- Exercise goal:
Whenever a line below includes the word "bonds", copy that line.

- Stored items:
○ ○ ○ ○ ○

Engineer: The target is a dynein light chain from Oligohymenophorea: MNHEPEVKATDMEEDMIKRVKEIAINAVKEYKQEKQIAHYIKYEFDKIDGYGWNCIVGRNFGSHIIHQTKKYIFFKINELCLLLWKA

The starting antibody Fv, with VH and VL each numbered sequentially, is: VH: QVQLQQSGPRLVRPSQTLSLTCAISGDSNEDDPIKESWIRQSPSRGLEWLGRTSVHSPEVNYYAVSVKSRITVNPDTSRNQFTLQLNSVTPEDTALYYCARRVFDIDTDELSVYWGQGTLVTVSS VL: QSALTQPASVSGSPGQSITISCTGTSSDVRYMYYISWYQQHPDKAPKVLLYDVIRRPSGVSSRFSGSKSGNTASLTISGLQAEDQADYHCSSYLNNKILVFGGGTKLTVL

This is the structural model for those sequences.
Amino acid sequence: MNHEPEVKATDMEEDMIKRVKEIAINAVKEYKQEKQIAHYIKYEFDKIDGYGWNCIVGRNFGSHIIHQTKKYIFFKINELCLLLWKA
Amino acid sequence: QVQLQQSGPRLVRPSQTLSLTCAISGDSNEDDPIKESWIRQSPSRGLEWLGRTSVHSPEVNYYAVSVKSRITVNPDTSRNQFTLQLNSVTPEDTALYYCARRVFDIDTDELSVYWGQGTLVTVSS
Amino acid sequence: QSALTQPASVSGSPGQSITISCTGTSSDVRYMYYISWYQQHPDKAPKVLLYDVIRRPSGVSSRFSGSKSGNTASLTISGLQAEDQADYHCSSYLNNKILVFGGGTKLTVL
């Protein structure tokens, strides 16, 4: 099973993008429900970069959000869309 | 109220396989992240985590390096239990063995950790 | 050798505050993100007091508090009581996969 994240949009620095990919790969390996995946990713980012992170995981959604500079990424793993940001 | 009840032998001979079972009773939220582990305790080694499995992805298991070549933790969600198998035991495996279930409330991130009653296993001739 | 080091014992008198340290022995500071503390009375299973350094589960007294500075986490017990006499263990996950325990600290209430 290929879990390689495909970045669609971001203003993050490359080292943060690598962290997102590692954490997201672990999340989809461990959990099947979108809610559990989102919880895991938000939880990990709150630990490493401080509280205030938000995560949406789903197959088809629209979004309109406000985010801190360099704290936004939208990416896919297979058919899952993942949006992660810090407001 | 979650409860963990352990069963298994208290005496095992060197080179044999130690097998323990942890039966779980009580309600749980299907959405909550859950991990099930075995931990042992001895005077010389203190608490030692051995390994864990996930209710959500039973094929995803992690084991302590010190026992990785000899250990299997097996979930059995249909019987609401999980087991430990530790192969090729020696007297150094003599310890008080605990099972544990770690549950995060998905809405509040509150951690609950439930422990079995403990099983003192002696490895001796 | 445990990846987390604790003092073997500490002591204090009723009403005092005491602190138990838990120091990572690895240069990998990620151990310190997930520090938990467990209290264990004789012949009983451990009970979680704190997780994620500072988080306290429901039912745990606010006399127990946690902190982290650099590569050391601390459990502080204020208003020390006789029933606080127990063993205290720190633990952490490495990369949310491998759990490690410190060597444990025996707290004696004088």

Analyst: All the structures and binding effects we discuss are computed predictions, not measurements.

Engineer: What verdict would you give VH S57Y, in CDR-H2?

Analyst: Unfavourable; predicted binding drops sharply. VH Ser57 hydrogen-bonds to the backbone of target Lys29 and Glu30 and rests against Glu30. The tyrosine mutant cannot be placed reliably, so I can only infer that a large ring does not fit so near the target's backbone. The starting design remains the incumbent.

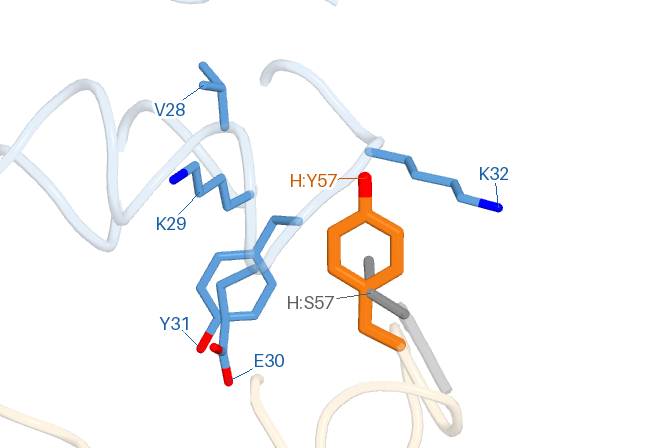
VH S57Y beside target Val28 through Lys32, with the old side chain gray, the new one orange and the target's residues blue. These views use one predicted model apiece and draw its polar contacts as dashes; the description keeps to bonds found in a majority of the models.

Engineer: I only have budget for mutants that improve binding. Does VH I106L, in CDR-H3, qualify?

○ ○ ○ ○ ○

- Solution to this task:
Analyst: Unfavourable; predicted binding drops sharply. VH Ser57 hydrogen-bonds to the backbone of target Lys29 and Glu30 and rests against Glu30. The tyrosine mutant cannot be placed reliably, so I can only infer that a large ring does not fit so near the target's backbone. The starting design remains the incumbent.
VH S57Y beside target Val28 through Lys32, with the old side chain gray, the new one orange and the target's residues blue. These views use one predicted model apiece and draw its polar contacts as dashes; the description keeps to bonds found in a majority of the models.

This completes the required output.